Mufti mengungkapkan bahwa ia mendengar informasi mengejutkan terkait grup WhatsApp berjudul “Orang-Orang Senang”. Grup tersebut diduga berisi para pelaku pengoplosan yang dengan sadar merampok negara dan rakyat.
Sementara itu, anggota Komisi VI lainnya, Darmadi Durianto, menyebut belum ada langkah konkret dari Pertamina terkait kasus ini. Ia bahkan mencurigai perusahaan migas negara itu telah menjadi sarang mafia.

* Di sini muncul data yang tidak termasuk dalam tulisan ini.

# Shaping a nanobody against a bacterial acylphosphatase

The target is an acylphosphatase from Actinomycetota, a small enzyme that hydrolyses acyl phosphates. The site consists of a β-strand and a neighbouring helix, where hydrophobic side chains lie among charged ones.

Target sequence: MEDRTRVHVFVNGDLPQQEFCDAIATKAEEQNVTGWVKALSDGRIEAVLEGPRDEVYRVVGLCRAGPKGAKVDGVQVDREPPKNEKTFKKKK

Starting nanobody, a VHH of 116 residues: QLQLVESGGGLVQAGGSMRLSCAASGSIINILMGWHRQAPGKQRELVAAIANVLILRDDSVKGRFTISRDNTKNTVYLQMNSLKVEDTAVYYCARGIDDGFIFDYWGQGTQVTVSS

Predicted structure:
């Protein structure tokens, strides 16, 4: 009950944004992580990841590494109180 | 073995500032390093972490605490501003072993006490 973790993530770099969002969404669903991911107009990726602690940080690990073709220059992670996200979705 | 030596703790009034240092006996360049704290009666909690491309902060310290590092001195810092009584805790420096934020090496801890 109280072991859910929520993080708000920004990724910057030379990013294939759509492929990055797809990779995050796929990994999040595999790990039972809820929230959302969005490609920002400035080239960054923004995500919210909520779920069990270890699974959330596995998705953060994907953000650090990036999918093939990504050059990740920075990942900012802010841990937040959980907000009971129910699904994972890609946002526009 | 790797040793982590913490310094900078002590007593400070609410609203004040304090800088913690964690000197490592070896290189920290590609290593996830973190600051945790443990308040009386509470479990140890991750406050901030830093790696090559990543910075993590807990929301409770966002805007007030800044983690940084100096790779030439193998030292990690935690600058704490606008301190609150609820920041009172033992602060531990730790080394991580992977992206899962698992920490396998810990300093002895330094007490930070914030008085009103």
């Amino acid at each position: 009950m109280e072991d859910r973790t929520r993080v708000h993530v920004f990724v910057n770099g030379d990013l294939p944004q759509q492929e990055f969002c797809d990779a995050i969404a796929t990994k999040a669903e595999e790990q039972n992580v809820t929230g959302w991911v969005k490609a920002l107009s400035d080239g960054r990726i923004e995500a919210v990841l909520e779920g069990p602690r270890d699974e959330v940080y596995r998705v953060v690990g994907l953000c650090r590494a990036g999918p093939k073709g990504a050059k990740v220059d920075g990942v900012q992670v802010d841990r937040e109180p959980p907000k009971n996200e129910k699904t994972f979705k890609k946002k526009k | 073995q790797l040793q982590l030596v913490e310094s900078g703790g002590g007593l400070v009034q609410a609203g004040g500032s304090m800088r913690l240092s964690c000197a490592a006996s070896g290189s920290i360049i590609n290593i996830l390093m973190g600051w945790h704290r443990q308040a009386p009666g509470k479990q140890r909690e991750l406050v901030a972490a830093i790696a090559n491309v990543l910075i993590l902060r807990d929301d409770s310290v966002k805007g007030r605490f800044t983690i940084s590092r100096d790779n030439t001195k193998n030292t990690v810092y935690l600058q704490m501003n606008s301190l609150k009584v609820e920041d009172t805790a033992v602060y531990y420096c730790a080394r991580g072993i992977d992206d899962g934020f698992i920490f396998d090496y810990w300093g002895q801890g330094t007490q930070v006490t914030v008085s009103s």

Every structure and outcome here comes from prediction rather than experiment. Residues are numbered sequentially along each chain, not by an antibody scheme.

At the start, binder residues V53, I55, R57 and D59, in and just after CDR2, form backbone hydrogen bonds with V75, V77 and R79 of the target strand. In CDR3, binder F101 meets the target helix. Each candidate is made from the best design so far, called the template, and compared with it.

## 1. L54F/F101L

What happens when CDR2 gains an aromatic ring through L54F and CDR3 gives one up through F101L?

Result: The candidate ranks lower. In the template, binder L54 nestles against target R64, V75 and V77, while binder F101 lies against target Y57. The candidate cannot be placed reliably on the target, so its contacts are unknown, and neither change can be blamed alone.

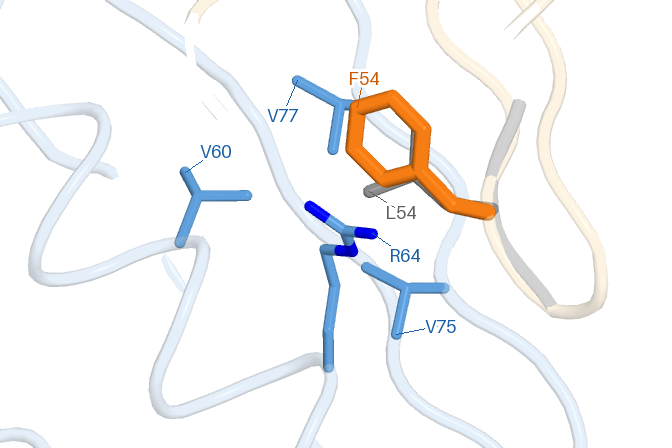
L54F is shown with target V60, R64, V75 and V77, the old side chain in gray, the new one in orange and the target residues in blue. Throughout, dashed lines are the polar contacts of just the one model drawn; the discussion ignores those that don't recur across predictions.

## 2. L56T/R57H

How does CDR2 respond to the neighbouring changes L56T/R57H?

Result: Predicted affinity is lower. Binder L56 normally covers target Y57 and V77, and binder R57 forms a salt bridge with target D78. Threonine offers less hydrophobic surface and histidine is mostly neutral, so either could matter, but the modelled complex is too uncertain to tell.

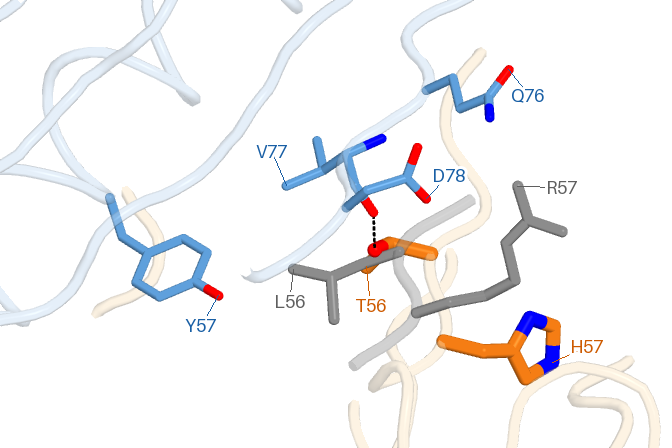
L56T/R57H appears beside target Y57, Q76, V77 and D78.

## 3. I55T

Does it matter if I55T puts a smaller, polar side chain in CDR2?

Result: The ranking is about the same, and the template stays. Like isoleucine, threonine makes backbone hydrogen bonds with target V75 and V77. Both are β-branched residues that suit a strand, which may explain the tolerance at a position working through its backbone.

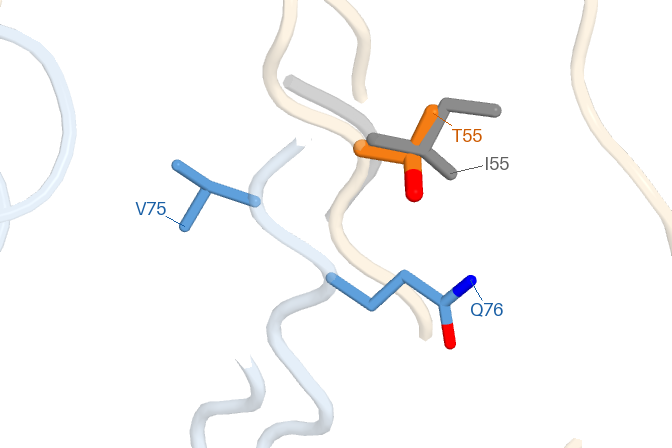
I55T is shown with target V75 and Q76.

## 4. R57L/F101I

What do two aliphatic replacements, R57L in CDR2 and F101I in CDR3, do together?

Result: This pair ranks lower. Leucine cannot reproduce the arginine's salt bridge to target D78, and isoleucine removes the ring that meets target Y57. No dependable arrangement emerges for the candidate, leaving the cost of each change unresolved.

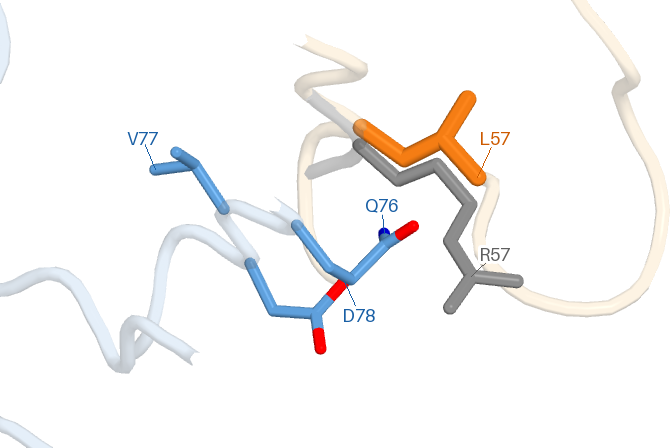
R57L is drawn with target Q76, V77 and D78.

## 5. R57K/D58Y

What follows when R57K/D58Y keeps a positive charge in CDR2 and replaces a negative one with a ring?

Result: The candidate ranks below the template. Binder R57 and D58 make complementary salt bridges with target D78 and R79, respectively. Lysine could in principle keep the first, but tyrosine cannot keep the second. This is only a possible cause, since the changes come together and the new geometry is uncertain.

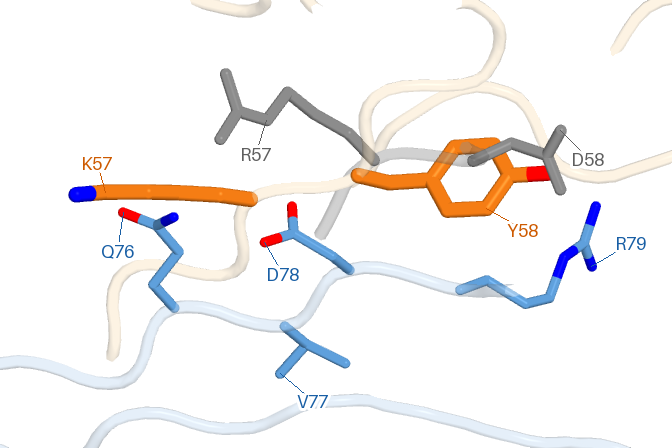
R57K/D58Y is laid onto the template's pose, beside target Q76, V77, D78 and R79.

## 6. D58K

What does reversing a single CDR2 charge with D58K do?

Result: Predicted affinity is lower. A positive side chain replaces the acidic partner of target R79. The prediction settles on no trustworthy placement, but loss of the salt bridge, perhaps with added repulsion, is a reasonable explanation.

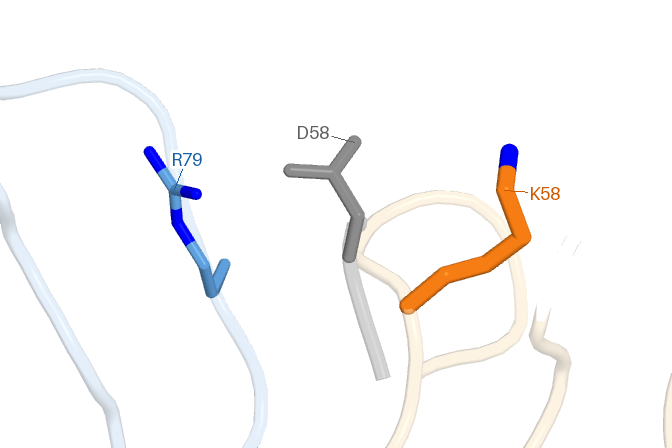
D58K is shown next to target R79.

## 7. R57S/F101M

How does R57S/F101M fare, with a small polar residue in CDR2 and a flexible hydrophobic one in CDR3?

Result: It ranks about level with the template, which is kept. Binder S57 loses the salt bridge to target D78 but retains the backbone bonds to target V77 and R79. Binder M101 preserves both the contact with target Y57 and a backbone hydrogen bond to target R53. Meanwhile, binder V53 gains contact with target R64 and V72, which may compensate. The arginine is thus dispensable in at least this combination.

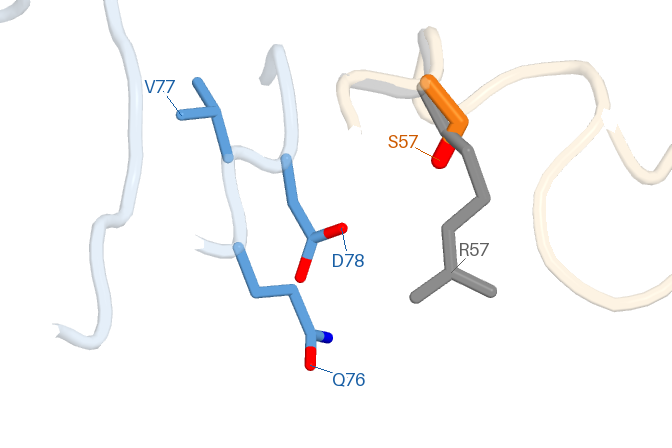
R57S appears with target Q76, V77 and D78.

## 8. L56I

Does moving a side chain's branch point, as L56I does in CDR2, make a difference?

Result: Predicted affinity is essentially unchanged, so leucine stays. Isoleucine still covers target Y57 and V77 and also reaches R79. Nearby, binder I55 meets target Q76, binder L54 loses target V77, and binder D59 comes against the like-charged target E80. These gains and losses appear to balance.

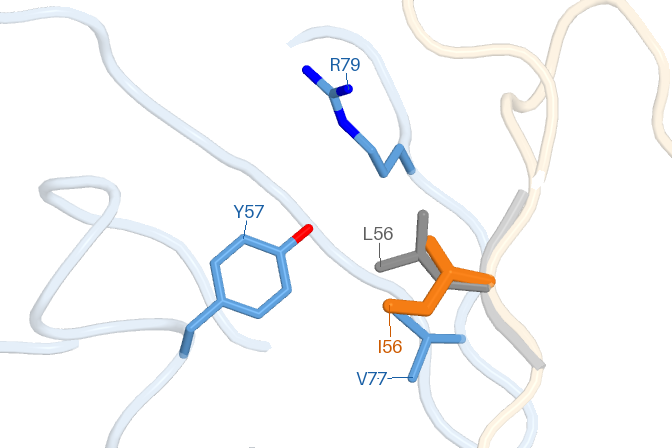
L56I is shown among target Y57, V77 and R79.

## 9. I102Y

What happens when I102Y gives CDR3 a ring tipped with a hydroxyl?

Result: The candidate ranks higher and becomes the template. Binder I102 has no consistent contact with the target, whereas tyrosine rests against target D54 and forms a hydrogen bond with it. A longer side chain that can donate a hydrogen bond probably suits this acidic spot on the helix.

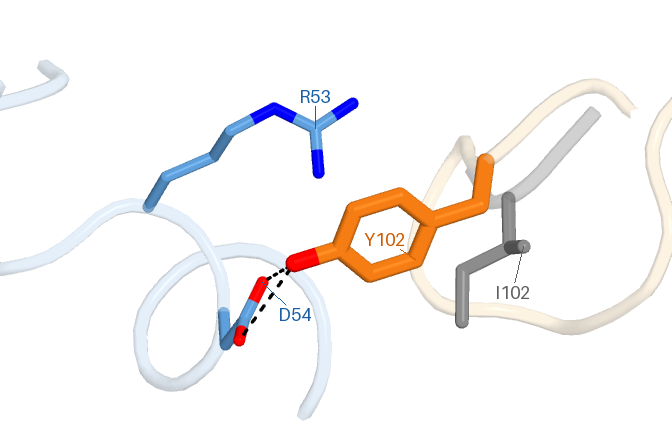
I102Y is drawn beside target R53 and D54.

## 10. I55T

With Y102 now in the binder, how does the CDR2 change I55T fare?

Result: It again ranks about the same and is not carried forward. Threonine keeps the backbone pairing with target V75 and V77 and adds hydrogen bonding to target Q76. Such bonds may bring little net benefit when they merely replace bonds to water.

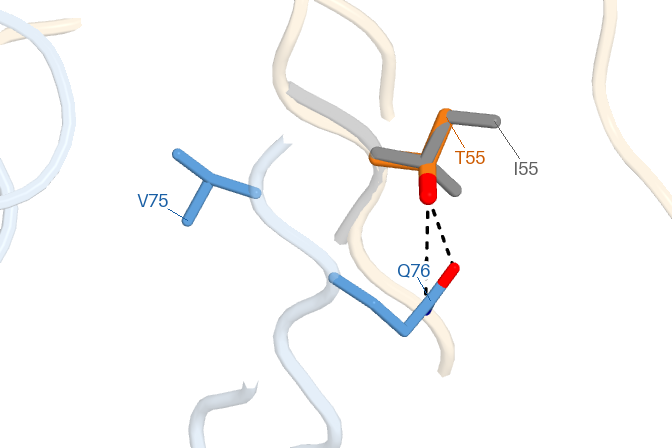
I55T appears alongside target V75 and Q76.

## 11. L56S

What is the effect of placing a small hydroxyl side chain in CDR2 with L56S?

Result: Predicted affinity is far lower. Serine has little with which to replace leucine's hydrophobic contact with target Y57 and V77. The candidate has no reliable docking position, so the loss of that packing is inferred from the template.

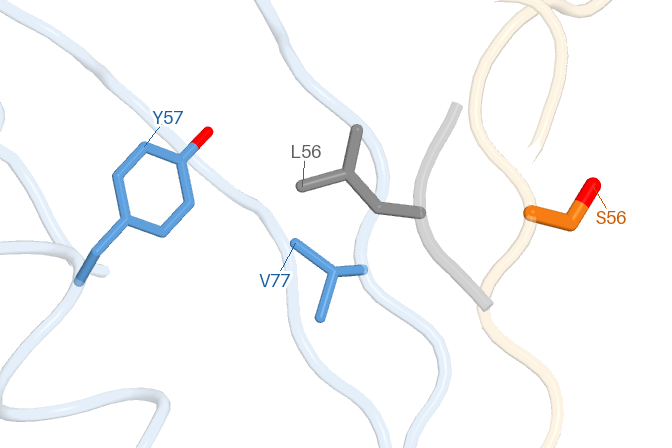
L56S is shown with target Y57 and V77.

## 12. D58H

Darmadi menyatakan bahwa Dirut Pertamina saat ini, Simon Aloysius Mantiri, tidak bisa dimintai pertanggungjawaban atas kasus korupsi 2018–2023. Namun, ia meminta Simon segera melakukan pembenahan di tubuh Pertamina.
Sebagai informasi, Direktur Utama PT Pertamina Patra Niaga, Riva Siahaan, telah ditangkap Kejaksaan Agung. Ia diduga mengoplos BBM RON 90 menjadi RON 92 sejak 2018 hingga 2023, menyebabkan kerugian negara hampir Rp1.000 triliun.